Walid Smichet

Personal information
- Nicknames: "La Tempete de Sable" "The Sand Storm"
- Nationality: Tunisia Canada
- Born: Walid Smichet 17 August 1979 (age 47) Tunisia
- Weight: middleweight

Boxing career
- Stance: Orthodox

Boxing record
- Total fights: 32
- Wins: 21
- Win by KO: 15
- Losses: 8
- Draws: 3
- No contests: 0

= Walid Smichet =

Tunisian boxer

Walid Smichet (born 17 August 1979 in Tunisia) is a professional boxer based in Montreal, Quebec, Canada, who is known as "Tempete de Sable" ("The Sand Storm") who fights in the middleweight division.

Smichet has been the Canadian middleweight champion and also contended for the IBF International middleweight title.

==Background==
Smichet was born in Tunisia although he fought all of his professional fights in Canada.

==Career==

===Amateur career===
Walid Smichet boxed as an amateur from the age of nine. He was the Tunisian national champion for five years, from 1994 to 1999, and represented Tunisia at the 2001 Francophone Games.

===Professional debut===
Smichet remained in Canada after the Francophone Games and turned professional in July 2002, winning his first fight on points against Martin Desjardins at the Pierre-Charbonneau Centre, Montreal. Smichet lost and drew his next two fights both on points decisions but then won 13 of his subsequent 14 fights with the other fight being a draw. In that run of fights Smichet knocked out 10 of his 14 opponents including a KO victory over Ferenc Lankonde whom he had previously drawn with in his third pro fight.

===Donny McCrary fight===
Following this four-year unbeaten stretch, Walid Smichet then faced Donny McCrary, star of the reality TV boxing show The Contender, at the Montreal Casino, in February 2006.
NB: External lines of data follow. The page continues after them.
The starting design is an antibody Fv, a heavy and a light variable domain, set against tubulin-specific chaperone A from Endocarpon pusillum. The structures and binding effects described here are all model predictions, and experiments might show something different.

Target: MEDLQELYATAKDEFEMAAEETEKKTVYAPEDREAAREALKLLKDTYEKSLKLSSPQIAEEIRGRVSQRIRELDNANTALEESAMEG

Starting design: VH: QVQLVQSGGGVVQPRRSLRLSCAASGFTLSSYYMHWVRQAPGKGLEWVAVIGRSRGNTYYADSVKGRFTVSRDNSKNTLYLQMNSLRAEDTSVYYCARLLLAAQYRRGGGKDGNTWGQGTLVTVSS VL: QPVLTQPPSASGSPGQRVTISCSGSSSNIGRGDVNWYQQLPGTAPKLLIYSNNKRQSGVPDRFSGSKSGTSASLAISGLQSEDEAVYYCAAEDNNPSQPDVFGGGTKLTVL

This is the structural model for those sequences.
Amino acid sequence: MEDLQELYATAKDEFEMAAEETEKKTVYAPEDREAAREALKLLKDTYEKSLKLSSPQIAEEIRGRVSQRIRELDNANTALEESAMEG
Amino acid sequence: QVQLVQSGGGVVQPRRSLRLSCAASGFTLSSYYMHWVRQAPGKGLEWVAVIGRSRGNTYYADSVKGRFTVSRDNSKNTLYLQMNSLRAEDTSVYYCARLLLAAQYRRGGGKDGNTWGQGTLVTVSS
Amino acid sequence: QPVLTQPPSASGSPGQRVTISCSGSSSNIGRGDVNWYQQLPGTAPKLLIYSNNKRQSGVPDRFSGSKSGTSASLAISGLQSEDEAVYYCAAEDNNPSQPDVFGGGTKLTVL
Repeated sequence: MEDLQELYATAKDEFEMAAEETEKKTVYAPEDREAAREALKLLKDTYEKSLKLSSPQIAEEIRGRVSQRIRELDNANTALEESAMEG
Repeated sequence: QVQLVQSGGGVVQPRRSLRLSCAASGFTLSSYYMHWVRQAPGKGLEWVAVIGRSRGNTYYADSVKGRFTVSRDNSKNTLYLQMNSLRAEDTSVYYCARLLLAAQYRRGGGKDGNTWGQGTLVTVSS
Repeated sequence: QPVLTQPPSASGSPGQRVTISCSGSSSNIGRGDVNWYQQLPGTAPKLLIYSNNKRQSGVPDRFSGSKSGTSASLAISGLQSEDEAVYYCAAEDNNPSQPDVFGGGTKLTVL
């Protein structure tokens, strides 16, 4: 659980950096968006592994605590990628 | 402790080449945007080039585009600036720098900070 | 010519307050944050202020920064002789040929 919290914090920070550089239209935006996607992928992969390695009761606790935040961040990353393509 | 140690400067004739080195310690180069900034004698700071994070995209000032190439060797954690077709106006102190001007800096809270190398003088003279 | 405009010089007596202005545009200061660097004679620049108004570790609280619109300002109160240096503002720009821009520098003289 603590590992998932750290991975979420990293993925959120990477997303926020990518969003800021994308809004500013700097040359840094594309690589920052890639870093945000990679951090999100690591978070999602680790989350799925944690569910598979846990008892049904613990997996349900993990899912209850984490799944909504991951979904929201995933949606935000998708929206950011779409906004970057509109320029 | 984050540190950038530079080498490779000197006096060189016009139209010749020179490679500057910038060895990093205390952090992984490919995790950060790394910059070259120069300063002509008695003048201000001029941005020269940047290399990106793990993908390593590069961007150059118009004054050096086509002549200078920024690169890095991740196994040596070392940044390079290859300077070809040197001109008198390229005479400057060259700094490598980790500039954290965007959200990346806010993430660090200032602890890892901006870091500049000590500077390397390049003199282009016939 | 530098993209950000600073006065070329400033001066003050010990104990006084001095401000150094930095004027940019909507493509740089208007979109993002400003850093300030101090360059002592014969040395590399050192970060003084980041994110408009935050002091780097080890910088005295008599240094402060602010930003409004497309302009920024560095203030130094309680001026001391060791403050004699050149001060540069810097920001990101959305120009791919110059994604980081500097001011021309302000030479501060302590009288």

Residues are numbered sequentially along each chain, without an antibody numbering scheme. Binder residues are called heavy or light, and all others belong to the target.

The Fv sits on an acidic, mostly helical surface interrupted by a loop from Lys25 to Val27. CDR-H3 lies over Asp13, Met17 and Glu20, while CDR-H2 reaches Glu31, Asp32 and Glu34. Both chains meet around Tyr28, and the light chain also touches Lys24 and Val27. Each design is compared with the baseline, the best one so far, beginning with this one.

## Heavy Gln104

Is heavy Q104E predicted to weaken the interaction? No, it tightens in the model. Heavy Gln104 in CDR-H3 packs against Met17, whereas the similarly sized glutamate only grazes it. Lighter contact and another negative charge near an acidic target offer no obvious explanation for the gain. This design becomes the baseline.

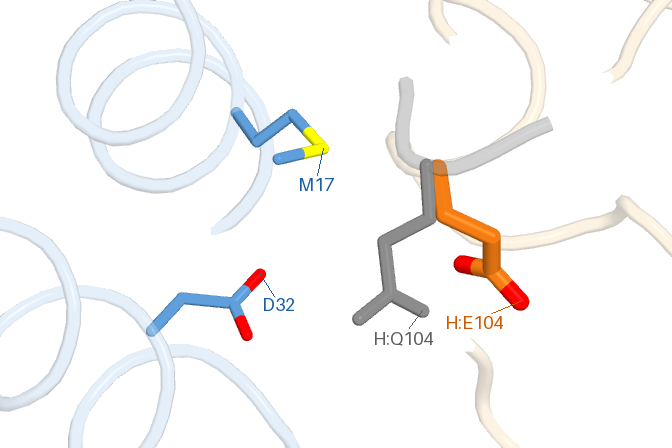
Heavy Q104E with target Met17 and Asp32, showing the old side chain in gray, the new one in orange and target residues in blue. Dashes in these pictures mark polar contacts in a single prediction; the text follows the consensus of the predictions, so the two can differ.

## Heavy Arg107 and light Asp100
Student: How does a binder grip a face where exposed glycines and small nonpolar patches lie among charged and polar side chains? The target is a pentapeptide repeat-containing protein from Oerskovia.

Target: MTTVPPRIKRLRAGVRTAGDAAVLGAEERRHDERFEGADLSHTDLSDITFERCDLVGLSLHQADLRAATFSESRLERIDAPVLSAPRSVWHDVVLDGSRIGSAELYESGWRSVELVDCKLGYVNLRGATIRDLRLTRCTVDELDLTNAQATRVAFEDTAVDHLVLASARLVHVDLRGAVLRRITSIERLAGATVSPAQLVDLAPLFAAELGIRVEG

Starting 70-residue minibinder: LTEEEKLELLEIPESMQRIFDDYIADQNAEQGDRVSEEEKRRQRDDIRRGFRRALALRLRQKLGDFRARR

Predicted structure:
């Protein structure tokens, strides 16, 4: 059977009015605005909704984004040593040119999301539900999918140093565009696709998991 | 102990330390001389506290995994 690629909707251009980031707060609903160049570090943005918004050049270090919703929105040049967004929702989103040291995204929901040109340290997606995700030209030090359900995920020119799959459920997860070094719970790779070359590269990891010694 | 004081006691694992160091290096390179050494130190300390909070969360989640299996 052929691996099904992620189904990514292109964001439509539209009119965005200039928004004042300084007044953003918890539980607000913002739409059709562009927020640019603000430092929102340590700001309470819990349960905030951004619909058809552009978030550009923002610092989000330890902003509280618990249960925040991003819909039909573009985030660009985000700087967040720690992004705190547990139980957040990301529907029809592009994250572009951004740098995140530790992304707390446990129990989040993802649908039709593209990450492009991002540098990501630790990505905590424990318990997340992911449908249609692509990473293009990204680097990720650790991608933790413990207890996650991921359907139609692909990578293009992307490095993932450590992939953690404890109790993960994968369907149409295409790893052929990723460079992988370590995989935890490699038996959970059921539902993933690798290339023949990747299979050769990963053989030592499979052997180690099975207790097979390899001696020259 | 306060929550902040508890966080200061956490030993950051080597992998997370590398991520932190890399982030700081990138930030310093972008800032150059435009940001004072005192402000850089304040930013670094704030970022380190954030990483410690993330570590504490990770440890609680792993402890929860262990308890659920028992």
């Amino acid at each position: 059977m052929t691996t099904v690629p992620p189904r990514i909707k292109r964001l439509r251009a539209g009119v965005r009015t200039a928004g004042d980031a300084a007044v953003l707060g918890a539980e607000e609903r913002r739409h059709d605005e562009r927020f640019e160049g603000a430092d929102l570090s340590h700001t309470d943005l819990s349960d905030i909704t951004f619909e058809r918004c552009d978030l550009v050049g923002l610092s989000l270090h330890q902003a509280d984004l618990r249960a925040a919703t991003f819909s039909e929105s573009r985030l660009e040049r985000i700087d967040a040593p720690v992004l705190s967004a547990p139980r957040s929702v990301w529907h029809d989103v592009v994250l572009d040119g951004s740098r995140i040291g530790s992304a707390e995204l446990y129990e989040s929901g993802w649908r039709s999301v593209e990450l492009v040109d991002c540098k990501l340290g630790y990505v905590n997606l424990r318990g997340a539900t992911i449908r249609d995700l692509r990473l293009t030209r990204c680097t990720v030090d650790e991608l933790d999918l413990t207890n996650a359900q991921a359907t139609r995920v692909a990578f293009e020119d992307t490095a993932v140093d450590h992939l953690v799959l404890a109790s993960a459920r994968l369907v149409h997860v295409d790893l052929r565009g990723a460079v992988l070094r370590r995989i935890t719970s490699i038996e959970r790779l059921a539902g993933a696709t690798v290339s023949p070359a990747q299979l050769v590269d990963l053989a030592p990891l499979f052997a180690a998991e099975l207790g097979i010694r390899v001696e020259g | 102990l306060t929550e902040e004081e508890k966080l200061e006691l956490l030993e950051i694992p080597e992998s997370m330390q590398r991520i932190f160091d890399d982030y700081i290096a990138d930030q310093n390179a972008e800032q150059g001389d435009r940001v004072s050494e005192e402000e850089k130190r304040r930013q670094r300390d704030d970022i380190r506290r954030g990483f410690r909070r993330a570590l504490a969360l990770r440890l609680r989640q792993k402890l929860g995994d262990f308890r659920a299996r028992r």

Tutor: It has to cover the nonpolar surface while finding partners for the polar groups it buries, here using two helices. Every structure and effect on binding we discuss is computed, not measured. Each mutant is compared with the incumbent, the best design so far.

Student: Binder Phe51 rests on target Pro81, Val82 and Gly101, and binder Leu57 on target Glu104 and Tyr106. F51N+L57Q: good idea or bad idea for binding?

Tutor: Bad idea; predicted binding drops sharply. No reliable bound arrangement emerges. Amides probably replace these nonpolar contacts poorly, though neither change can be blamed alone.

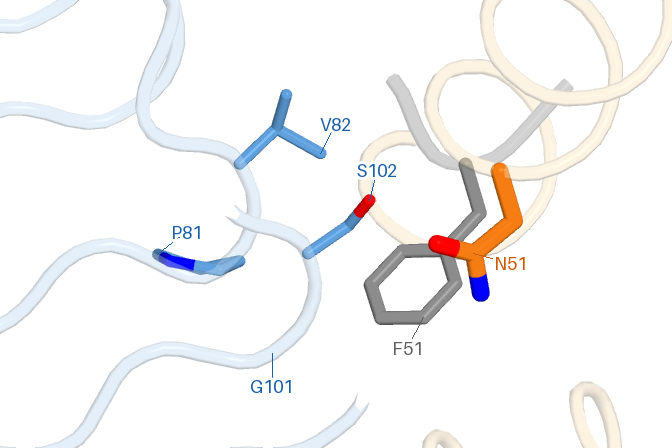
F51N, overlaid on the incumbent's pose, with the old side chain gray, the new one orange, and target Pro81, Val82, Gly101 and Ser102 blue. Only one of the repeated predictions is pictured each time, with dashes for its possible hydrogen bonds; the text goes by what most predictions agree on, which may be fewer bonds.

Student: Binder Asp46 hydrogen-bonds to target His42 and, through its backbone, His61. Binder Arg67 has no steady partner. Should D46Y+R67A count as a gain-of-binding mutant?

McCrary landed strong punches throughout, notably in the second round. However, Smichet waved McCrary forward dismissively and then streamed forward, and towards the later rounds outworked McCrary.

The fight was over after eight rounds and was scored a draw with one judge each giving the decision to either fighter and the other judging it a draw.

===Canadian middleweight title===
Smichet's most high-profile fight came when he fought for his first title belt against Matt O'Brien. They faced each other for the Canadian middleweight interim title in March 2007 again at the Montreal Casino.

O'Brien, who was undefeated in his professional career with a record of 17 straight wins, fought well and was ahead on the judges scorecards when with less than half a minute remaining in the bout he was caught with a right-hand from Smichet and knocked clean out.

Smichet was then handed the full title after Byron Mackie failed to defend his belt against him.

===Demers and the IBF International middleweight title===
Smichet then faced Sebastien Demers for his newly won Canadian title and the IBF International Middleweight title. Demers had just been beaten for the first time in his career after facing Arthur Abraham for the IBF middleweight title in Germany.

Prefight Smichet had predicted that he would knockout Demers within eight rounds. Smichet was initially the aggressor and pushed forward relentlessly to take Demers out of his rhythm, however he lost momentum towards the end of the fight and Demers' superior technique pulled him through. Demers won a clear points verdict, however, the decision was met with a chorus of boos with commentators stating that the fight was much closer than the scorecards suggested with Demers just nicking many of the rounds. Demers stated, "I thought I won the rounds, but closely!".

===John Duddy fight===
On Feb 23, 2008, Smichet waged war against Irish boxer John Duddy. The fight he is best remembered for and was a candidate for 2008 Fight of The Year. on the undercard of the Wladimir Klitschko world heavyweight title unification fight versus WBO belt holder Sultan Ibragimov at the Madison Square Garden in New York City. The fight stole the show away from the main event, Smichet won many of the early rounds as the two stood toe to toe and opened a massive gash over Duddy's left eye. Beginning in round 5, Smichet tired noticeably and was ultimately outboxed by Duddy. He lost by majority decision, the scores were 95-95, 92-98, 92-98.